La force des témoignages est évidente et complémentaire : à Maurice Roussin le contexte, et au père Courto, une description de l’expérience vécue par les hommes. Les deux témoignages, appuyés par des images de la plaine de Champagne, des bombardements et de leurs conséquences (les cratères, les destructions du bâti), des tranchées naissantes permettent une description fine de la guerre des tranchées et du vécu des soldats. La figure du poilu tend à l’universel dans la description qui en est faite : il ne s’agit pas de raconter un itinéraire particulier mais bien celui de plusieurs millions d’hommes partis à l’été 1914, avec un certain optimisme nous dit-on, pour une expérience bouleversante. Il est d’abord possible de raconter dans quel contexte les tranchées furent érigées après la Bataille de la Marne. On sait qu’elles constituent un système défensif et de circulation complexe, abritant des dizaines de milliers de soldats, qui vivent dans une terre facile à creuser mais collante et friable. La vie des tranchées et ses rigueurs, le froid, les rats, la nourriture froide, l’importance de l’alcool, la fraternité d'armes sont décrites. Enfin, un accent particulier est mis sur l’artillerie, la grande arme de la guerre des tranchées, celle qui menace en permanence la vie des soldats. Le témoin compare les forces en présence dans les deux camps : supériorité du canon de 75 français, mais infériorité française face à la mitrailleuse - une arme redoutable face aux assauts - et à l’artillerie lourde, les "planqués" de l’Assemblée nationale ayant freiné son développement, alors que les Allemands en sont bien dotés. Derrière cet inventaire des armes se dessine la forme des combats avec leurs préparations d’artillerie puis les assauts lancés sur la tranchée ennemie.
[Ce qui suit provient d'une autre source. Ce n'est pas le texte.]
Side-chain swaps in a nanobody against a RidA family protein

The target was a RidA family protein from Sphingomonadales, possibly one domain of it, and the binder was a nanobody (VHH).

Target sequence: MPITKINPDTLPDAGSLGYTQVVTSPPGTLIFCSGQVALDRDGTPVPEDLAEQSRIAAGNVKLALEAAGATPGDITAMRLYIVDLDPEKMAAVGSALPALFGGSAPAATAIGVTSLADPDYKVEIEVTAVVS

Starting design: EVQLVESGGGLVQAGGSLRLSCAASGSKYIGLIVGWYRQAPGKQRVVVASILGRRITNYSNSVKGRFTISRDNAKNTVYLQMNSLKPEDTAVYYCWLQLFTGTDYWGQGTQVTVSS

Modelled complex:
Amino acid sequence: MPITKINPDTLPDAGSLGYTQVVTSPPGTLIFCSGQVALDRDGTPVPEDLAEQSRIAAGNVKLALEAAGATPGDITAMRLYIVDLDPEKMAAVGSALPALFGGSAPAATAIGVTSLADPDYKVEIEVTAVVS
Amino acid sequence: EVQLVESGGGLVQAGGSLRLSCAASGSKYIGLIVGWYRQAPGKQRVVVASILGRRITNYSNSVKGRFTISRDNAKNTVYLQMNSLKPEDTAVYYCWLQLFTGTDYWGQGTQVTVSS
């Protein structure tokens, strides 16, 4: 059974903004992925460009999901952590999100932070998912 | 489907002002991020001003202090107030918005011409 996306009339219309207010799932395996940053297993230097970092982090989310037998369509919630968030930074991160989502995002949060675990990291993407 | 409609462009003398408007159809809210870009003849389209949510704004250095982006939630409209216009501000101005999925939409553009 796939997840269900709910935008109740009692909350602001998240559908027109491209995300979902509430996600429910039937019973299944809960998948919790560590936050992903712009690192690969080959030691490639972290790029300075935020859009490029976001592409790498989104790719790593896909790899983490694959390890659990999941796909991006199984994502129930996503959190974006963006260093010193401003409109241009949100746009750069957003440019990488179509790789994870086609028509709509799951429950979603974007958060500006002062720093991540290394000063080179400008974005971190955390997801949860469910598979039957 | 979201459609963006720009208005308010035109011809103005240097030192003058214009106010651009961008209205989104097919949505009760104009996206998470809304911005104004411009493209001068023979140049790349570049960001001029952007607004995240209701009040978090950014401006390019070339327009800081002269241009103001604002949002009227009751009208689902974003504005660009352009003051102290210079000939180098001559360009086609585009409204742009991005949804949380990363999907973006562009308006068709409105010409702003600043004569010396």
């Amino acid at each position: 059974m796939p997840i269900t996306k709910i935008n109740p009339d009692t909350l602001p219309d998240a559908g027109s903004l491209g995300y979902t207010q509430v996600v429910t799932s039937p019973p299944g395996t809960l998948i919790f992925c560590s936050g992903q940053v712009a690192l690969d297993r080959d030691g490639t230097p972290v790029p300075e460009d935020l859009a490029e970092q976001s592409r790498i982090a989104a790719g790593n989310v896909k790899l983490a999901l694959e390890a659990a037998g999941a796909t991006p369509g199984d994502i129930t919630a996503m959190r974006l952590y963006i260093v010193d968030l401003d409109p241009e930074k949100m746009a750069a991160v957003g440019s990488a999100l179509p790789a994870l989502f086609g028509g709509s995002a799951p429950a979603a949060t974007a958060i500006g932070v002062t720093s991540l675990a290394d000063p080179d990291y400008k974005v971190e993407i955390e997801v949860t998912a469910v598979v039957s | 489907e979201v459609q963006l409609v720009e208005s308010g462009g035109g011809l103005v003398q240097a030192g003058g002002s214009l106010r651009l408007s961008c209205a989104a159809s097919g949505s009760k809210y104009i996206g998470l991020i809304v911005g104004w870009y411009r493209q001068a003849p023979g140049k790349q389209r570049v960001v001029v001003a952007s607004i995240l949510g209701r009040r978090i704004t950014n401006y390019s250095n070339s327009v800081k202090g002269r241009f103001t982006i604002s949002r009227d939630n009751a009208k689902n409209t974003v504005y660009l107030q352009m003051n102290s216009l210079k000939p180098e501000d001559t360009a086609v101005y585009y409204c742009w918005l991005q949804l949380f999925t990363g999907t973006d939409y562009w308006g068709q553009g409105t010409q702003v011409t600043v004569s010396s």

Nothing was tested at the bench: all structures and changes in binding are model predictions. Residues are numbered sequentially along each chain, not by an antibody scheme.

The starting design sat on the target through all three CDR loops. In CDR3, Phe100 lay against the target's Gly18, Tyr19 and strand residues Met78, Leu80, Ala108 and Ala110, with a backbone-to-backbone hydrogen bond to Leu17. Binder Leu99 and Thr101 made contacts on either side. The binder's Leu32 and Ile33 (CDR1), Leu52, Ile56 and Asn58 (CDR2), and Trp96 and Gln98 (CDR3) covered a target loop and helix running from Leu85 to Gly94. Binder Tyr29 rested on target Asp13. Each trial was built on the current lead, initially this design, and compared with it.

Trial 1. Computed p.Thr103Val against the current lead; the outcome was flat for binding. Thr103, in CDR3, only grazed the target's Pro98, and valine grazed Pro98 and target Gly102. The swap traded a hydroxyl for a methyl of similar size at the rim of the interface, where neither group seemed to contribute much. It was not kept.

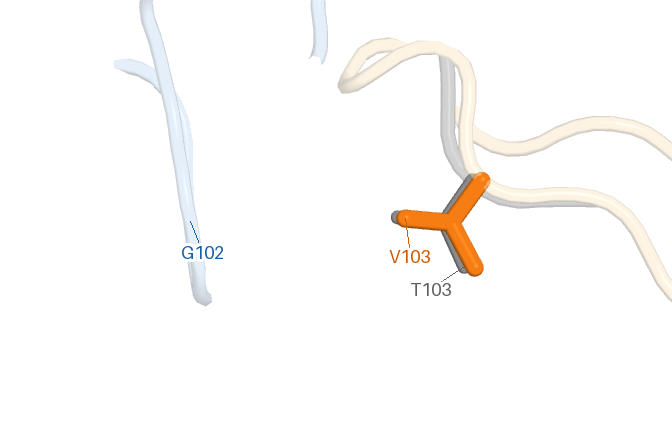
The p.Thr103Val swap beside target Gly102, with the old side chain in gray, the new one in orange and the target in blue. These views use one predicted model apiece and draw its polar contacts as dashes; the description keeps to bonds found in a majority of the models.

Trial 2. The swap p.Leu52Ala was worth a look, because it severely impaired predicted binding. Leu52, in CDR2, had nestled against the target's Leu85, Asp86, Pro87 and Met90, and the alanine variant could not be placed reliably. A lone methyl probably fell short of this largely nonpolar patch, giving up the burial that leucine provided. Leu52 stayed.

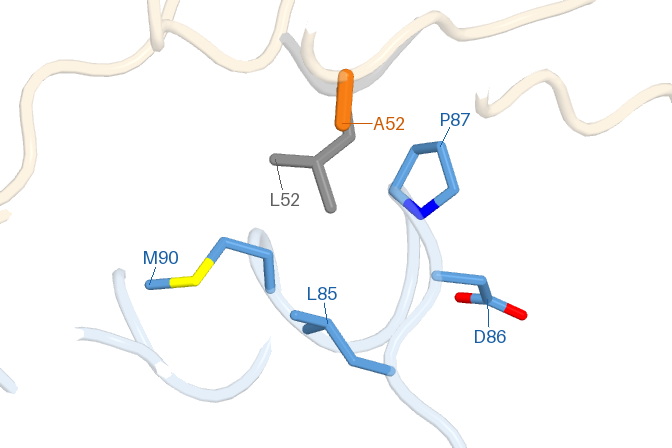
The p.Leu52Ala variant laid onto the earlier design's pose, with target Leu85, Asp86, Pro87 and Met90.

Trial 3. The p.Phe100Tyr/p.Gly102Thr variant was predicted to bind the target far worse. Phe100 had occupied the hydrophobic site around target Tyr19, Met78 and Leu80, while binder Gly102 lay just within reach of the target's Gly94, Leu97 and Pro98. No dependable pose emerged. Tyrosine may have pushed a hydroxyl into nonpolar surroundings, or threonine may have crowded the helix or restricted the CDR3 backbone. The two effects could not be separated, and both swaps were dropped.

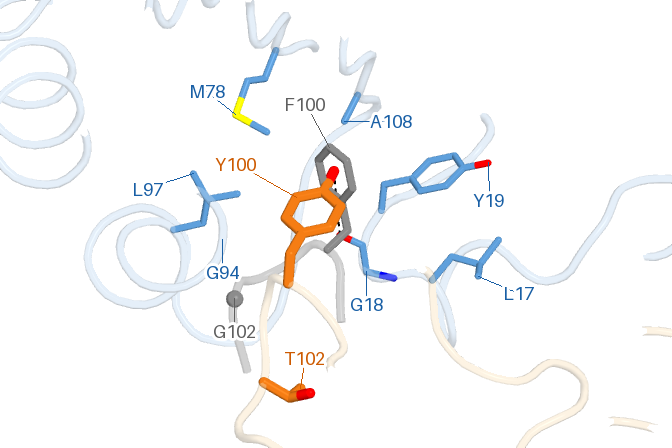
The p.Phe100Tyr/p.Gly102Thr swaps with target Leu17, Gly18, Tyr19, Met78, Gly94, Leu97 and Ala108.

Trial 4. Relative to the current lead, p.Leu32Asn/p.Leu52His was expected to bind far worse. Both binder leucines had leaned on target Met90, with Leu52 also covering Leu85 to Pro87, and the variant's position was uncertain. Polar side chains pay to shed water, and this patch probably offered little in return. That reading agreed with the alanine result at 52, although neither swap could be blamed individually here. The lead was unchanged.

Si les images de soldats morts ou de gueules cassées sont absentes du reportage, la mort est cependant bien présente et permet d’aborder la question de la mémoire : le prêtre raconte la perte de camarades morts d’épuisement et on voit de nombreuses images de cimetières, des chiffres même à l’entrée du cimetière du Bois du puits à Auberive. La mémoire est ici d’abord la mémoire des anciens combattants, témoins encore nombreux en 1967. Il y a ensuite la mémoire de la Nation. Elle se manifeste par la création, dans les années qui suivent la fin des combats de grandes nécropoles qui accueillent les corps des soldats dont les familles n’ont pas réclamé le retour : à Auberive, il y a plus de 4 000 tombes de Français, mais aussi de Polonais et d'Allemands. A Souains, la nécropole de la Crouée regroupe Allemands et Français avec plus de 30 000 "poilus" pour la plupart en ossuaire. Le reportage montre aussi un monument exceptionnel construit au lieu-dit de la Ferme de Navarin : le monument financé par des donateurs privés, la pyramide, qui surplombe la région, est un lieu de sépulture et de mémoire pour les soldats de la IVe armée, dans laquelle fut inhumé en 1946 le général Gouraud, « au milieu des soldats qu'il a tant aimés » dit l’épitaphe sur sa tombe. Enfin, on peut relever le nom sur le panneau communal de Souains-Perthes-les-Hurlus : le premier village (Souains) a accolé le nom du second au sien après la guerre, une pratique fréquente dans la Marne pour commémorer les villages détruits.
Le reportage permet donc d’aborder deux questions particulièrement prégnantes dans l’étude actuelle de la guerre, témoignant d’une certaine continuité dans les problématiques soulevées par la période.